=== Work instruction ===
With the images removed, reproduce each entry below word for word.

[Dataset records]
>>

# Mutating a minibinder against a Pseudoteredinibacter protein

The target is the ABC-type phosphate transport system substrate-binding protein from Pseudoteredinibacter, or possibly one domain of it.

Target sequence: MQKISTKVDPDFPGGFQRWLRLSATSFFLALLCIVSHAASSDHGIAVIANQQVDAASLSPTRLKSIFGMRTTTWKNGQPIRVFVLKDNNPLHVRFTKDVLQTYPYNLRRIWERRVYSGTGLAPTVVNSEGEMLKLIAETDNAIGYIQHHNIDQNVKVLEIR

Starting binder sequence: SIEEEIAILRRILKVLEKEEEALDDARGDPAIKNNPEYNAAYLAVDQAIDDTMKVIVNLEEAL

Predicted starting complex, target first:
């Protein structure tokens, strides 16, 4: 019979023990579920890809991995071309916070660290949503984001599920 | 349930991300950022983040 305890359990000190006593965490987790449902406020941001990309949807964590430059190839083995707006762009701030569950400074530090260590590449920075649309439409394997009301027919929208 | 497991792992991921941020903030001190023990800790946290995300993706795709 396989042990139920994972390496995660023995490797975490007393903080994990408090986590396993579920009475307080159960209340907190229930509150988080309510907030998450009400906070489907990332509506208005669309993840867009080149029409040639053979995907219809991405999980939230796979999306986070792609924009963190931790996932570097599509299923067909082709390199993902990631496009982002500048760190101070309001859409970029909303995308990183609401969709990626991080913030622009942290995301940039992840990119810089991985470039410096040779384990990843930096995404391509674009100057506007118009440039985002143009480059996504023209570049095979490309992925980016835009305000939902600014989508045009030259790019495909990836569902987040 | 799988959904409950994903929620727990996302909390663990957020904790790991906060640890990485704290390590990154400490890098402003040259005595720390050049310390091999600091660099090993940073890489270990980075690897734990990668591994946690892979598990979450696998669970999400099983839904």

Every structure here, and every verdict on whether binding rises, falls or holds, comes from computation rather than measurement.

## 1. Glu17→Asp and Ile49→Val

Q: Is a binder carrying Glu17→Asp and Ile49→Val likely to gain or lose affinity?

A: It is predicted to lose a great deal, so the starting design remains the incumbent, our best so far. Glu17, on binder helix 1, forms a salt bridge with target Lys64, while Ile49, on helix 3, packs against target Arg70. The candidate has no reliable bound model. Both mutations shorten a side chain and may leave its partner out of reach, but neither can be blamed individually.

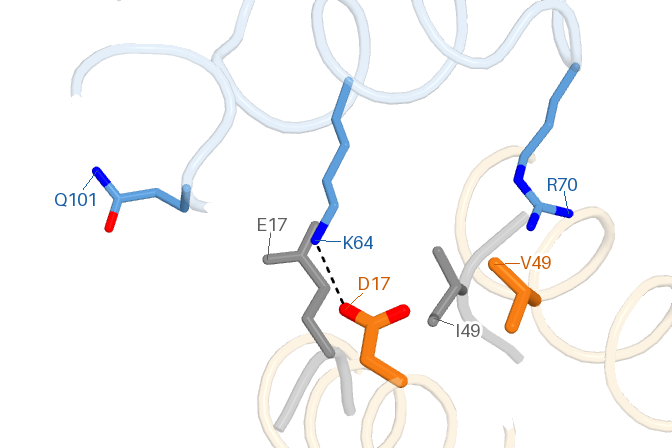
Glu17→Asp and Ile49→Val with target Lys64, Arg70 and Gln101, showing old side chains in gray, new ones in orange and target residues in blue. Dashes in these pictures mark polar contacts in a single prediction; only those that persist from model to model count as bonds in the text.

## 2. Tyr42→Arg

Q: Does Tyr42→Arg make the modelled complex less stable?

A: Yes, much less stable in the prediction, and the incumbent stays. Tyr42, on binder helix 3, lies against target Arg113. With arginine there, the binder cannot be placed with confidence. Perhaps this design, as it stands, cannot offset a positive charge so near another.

<<

=== Answer below ===
# Mutating a minibinder against a Pseudoteredinibacter protein

The target is the ABC-type phosphate transport system substrate-binding protein from Pseudoteredinibacter, or possibly one domain of it.

Target sequence: MQKISTKVDPDFPGGFQRWLRLSATSFFLALLCIVSHAASSDHGIAVIANQQVDAASLSPTRLKSIFGMRTTTWKNGQPIRVFVLKDNNPLHVRFTKDVLQTYPYNLRRIWERRVYSGTGLAPTVVNSEGEMLKLIAETDNAIGYIQHHNIDQNVKVLEIR

Starting binder sequence: SIEEEIAILRRILKVLEKEEEALDDARGDPAIKNNPEYNAAYLAVDQAIDDTMKVIVNLEEAL

Predicted starting complex, target first:
């Protein structure tokens, strides 16, 4: 019979023990579920890809991995071309916070660290949503984001599920 | 349930991300950022983040 305890359990000190006593965490987790449902406020941001990309949807964590430059190839083995707006762009701030569950400074530090260590590449920075649309439409394997009301027919929208 | 497991792992991921941020903030001190023990800790946290995300993706795709 396989042990139920994972390496995660023995490797975490007393903080994990408090986590396993579920009475307080159960209340907190229930509150988080309510907030998450009400906070489907990332509506208005669309993840867009080149029409040639053979995907219809991405999980939230796979999306986070792609924009963190931790996932570097599509299923067909082709390199993902990631496009982002500048760190101070309001859409970029909303995308990183609401969709990626991080913030622009942290995301940039992840990119810089991985470039410096040779384990990843930096995404391509674009100057506007118009440039985002143009480059996504023209570049095979490309992925980016835009305000939902600014989508045009030259790019495909990836569902987040 | 799988959904409950994903929620727990996302909390663990957020904790790991906060640890990485704290390590990154400490890098402003040259005595720390050049310390091999600091660099090993940073890489270990980075690897734990990668591994946690892979598990979450696998669970999400099983839904």

Every structure here, and every verdict on whether binding rises, falls or holds, comes from computation rather than measurement.

## 1. Glu17→Asp and Ile49→Val

Q: Is a binder carrying Glu17→Asp and Ile49→Val likely to gain or lose affinity?

A: It is predicted to lose a great deal, so the starting design remains the incumbent, our best so far. Glu17, on binder helix 1, forms a salt bridge with target Lys64, while Ile49, on helix 3, packs against target Arg70. The candidate has no reliable bound model. Both mutations shorten a side chain and may leave its partner out of reach, but neither can be blamed individually.

Glu17→Asp and Ile49→Val with target Lys64, Arg70 and Gln101, showing old side chains in gray, new ones in orange and target residues in blue. Dashes in these pictures mark polar contacts in a single prediction; only those that persist from model to model count as bonds in the text.

## 2. Tyr42→Arg

Q: Does Tyr42→Arg make the modelled complex less stable?

A: Yes, much less stable in the prediction, and the incumbent stays. Tyr42, on binder helix 3, lies against target Arg113. With arginine there, the binder cannot be placed with confidence. Perhaps this design, as it stands, cannot offset a positive charge so near another.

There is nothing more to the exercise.